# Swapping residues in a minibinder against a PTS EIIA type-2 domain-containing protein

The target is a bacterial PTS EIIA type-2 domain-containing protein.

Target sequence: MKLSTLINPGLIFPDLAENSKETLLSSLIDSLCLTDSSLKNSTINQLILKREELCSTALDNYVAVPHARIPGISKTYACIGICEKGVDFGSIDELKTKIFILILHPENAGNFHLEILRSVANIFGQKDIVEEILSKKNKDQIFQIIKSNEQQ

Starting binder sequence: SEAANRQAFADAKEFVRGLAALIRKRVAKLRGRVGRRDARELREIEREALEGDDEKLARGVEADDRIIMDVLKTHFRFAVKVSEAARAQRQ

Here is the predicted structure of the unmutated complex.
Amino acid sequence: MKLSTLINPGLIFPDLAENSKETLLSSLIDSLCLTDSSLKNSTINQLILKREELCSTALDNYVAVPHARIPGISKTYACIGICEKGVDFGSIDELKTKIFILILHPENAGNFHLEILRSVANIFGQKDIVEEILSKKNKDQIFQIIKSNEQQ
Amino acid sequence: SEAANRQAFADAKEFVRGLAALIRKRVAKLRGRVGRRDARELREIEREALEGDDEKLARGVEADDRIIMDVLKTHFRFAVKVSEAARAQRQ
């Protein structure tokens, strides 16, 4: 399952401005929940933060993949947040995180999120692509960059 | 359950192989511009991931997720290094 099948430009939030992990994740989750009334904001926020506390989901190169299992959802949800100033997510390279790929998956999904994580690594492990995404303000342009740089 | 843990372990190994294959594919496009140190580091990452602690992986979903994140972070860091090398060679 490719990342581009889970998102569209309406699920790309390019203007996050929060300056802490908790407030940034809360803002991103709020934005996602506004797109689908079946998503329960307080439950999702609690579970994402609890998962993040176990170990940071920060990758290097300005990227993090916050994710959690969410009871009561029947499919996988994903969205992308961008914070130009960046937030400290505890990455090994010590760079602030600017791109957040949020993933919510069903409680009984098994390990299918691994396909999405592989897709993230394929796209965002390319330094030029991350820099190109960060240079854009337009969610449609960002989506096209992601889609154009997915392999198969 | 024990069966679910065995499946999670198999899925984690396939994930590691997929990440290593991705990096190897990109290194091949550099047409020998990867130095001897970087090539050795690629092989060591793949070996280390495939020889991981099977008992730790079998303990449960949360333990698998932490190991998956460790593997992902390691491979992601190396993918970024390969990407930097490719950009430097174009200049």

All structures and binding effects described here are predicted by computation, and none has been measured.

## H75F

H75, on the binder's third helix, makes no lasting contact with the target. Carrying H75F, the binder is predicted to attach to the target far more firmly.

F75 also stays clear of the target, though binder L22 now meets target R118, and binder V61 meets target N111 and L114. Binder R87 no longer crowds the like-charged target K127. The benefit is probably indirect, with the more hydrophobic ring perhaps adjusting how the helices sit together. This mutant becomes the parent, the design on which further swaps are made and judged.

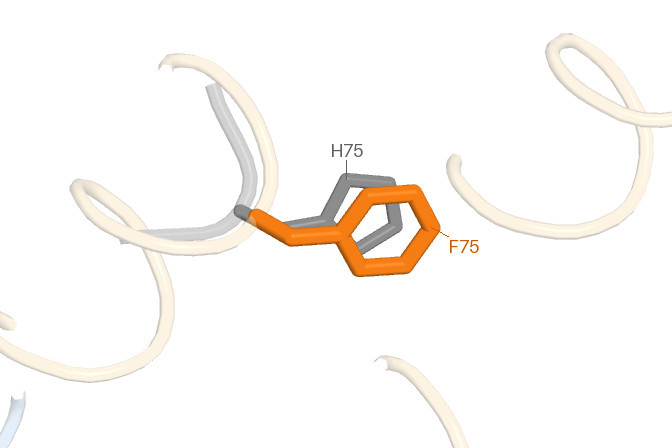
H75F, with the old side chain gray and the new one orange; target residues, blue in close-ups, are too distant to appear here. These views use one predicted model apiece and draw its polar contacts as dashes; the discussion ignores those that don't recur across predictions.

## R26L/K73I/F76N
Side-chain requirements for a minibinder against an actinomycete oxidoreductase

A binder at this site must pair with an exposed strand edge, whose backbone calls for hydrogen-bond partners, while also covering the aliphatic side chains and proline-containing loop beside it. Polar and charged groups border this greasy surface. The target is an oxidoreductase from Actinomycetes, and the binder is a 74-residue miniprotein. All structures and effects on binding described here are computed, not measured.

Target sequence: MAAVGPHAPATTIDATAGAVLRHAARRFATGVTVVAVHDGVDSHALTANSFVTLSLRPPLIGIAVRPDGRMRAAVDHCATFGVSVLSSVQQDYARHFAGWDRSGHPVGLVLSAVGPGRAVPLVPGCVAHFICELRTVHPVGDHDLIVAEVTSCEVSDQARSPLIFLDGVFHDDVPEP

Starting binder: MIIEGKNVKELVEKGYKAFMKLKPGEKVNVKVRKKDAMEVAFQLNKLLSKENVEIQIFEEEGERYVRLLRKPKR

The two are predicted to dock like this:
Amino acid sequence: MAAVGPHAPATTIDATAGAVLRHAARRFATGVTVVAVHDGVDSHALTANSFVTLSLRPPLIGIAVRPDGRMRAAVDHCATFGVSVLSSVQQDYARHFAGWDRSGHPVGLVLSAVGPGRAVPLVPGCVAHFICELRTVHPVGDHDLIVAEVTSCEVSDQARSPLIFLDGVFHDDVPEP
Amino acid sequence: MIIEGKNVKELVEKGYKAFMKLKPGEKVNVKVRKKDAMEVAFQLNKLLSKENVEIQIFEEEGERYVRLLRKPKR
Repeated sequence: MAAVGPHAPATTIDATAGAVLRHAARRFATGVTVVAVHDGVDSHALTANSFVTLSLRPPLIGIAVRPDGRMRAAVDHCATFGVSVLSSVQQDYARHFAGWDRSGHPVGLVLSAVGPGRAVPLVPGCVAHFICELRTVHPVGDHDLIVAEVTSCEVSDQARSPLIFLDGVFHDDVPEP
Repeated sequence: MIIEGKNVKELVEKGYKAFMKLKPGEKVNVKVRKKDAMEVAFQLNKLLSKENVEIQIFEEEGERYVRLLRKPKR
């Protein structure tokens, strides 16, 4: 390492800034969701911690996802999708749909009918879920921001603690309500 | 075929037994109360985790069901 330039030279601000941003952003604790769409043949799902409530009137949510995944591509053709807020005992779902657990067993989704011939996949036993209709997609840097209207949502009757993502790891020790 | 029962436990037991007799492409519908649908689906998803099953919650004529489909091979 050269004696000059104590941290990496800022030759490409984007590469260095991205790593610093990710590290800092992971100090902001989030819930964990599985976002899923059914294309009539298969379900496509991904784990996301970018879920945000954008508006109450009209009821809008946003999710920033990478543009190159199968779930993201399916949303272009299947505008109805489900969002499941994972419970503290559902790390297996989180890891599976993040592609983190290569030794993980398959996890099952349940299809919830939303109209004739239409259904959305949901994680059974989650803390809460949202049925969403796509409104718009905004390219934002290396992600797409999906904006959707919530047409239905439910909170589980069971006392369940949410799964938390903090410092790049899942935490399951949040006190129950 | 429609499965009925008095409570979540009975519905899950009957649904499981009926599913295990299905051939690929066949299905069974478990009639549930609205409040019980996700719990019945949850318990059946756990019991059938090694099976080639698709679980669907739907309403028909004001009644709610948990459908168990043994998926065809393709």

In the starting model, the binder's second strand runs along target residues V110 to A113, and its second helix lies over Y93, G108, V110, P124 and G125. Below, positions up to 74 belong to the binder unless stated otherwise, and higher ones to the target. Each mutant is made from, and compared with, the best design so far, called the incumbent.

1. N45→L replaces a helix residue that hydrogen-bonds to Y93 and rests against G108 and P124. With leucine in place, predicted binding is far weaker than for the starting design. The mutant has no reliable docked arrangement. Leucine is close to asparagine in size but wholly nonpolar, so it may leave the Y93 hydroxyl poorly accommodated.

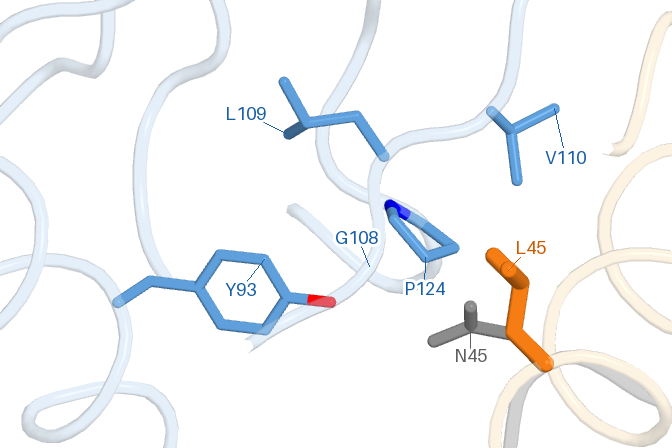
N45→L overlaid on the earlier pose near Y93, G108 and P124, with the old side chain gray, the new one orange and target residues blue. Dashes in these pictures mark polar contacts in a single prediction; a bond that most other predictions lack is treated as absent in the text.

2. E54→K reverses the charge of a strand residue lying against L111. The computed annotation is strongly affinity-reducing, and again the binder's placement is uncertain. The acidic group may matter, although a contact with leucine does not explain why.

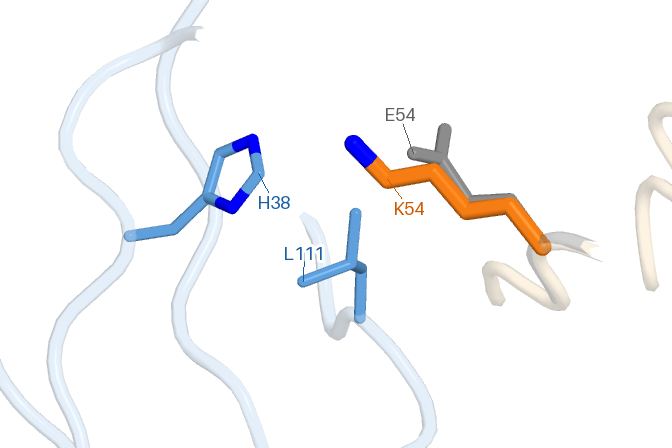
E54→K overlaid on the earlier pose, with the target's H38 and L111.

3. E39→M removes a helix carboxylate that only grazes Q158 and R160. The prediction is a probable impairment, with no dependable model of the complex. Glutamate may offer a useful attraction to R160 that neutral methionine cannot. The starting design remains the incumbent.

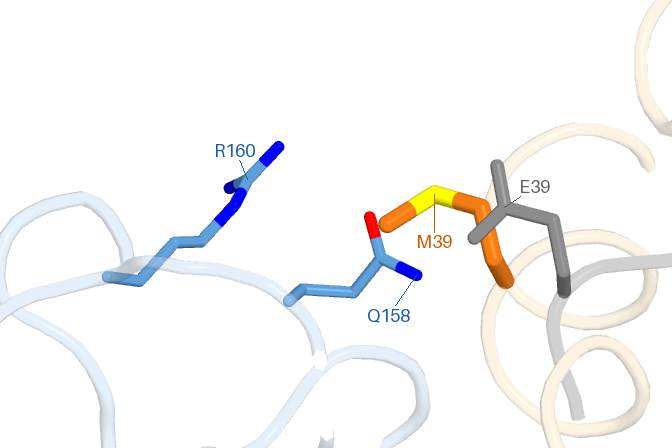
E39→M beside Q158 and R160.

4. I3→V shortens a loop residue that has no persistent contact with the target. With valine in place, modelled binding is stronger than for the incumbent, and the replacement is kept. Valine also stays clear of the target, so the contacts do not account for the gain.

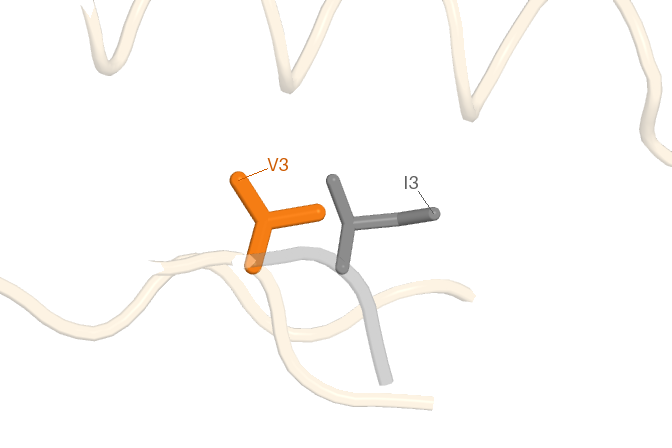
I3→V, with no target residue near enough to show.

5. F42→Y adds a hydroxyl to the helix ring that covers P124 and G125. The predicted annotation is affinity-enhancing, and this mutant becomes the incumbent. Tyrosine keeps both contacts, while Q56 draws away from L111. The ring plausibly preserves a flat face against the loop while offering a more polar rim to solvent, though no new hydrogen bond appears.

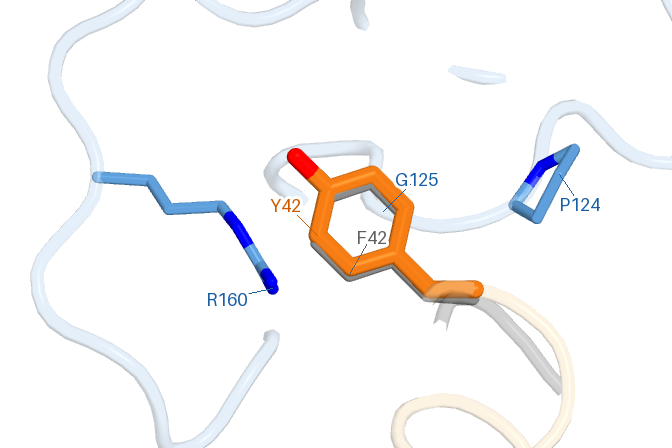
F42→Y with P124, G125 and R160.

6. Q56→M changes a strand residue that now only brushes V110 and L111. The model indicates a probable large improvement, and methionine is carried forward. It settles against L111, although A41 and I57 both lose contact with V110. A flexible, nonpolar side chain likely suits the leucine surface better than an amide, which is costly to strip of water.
=====
Problem: Nothing but the lines from the one with "2. E54→K reverses" up to and including the one with "E54→K overlaid on" should be printed, exactly as they read above. Please keep the pictures out.

Problem solution:
2. E54→K reverses the charge of a strand residue lying against L111. The computed annotation is strongly affinity-reducing, and again the binder's placement is uncertain. The acidic group may matter, although a contact with leucine does not explain why.

E54→K overlaid on the earlier pose, with the target's H38 and L111.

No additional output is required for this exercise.